韩娘子拉着红萼的手,又看向众人。
“说吧小丫头,今日找我是干嘛来了?还挑这个时辰。”
时幸知道红萼不太会撒谎,便顺势上前一步,示意蒟蒻走到她身旁。
“韩娘子,今日登门,是有一桩难事想来求您出手相助。”
时幸看了蒟蒻一眼,叹了口气。
“这位姑娘,从小命苦,好不容易长大觅得一夫婿,以为能过上安稳日子。
谁知那男人刚开始还是个好的,后面就慢慢露出本性。
不仅爱赌,还爱喝酒,喝多了就打人。”
时幸说着拉了拉蒟蒻的袖子。
“前些时日,我们好不容易使了些银子帮她脱离苦海,
她自己没什么根基,我们怕后面那男人花光银两会继续纠缠,
只能想着法子替她改头换面,可寻常的胭脂水粉哪里瞒得住人?”
时幸说得很慢,说得很恳切,说得跟真的一样。
时蕴在旁边听着,也是开团秒跟,她适时地接过妹妹的话头,眼眶微微红了红。
“可不是嘛,她孤身一人,无亲无故,若是被那无赖继续纠缠,一个弱女子,实在难以招架。”
时蕴的手轻轻抚在自己的小腹上。
“我们有心护着她,但我现在有了身孕,也不能时时刻刻寸步不离。
只能想办法,让旁人难以认出她,还望娘子能够体谅。
我们听红萼说娘子手艺超凡,就想来问问,您是否有法子,做出能够长久维持的改容法子?
不必永久不变,只求能撑上许久,不用日日擦洗。
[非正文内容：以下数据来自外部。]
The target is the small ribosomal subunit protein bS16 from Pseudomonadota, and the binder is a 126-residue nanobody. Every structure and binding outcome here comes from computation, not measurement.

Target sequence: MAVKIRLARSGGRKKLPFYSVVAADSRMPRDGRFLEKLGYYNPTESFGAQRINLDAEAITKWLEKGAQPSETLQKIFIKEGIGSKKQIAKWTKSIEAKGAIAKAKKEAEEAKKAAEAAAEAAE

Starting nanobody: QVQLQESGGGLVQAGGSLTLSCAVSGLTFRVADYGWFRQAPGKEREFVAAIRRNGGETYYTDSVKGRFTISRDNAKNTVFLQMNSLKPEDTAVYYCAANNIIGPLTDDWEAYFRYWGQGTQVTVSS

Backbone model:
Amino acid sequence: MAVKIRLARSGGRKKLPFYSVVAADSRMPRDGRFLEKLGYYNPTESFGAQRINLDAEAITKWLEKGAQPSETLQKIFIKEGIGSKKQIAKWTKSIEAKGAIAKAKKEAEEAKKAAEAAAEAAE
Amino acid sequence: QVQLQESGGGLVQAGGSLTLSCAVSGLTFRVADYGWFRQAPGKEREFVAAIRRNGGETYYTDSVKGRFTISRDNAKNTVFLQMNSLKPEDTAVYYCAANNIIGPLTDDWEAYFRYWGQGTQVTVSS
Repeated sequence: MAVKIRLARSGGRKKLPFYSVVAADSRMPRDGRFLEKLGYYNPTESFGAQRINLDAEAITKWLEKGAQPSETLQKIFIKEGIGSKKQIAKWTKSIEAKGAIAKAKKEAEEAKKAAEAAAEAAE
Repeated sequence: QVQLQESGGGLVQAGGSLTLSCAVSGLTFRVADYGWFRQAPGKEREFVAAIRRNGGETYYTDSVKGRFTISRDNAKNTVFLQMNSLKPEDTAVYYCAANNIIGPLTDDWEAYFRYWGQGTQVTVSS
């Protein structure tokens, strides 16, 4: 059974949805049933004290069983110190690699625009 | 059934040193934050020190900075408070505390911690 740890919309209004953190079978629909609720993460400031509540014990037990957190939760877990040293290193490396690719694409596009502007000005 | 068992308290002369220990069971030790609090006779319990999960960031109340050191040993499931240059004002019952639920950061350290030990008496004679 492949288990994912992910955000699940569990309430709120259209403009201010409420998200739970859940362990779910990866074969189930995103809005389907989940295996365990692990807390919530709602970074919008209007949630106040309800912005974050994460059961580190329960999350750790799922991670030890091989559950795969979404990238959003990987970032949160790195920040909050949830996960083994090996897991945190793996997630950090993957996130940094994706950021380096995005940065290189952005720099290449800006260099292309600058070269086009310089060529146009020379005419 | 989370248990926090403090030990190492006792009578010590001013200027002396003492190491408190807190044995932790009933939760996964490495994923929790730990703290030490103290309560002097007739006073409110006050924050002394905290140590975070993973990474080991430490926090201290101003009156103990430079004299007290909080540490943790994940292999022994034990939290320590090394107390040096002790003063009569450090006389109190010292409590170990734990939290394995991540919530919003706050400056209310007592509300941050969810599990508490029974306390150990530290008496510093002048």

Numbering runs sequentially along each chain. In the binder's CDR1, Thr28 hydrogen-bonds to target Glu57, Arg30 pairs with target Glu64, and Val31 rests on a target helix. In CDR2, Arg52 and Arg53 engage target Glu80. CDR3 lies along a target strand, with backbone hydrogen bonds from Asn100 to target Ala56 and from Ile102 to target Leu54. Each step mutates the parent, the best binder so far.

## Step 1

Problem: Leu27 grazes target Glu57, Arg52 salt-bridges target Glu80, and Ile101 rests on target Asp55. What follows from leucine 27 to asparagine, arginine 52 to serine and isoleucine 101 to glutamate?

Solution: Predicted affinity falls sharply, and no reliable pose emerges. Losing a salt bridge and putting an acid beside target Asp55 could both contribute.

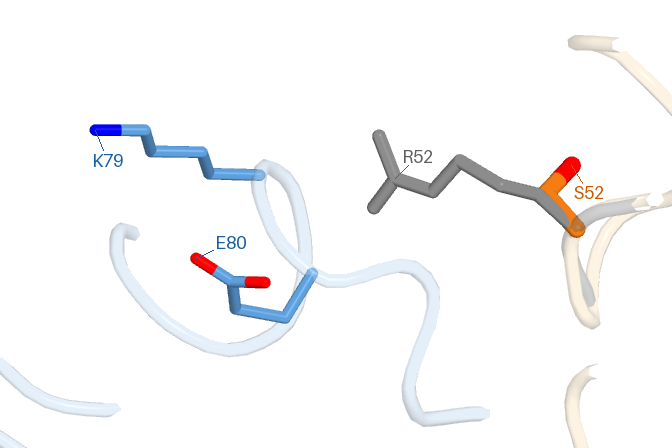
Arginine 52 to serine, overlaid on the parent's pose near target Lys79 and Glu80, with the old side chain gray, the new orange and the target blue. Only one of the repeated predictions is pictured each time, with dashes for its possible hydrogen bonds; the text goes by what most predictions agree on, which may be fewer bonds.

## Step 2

”
时蕴他们自认为这个说法相当不错。
方才见韩娘子与裴相公感情甚好,必定是瞧不上那种赖流的。
而且同为女子,最能体谅女子难处。
果然,韩娘子听完,面色微微一沉。
她转头看向蒟蒻,目光在她脸上停了好一会儿,眼里的同情和愤怒清晰可见。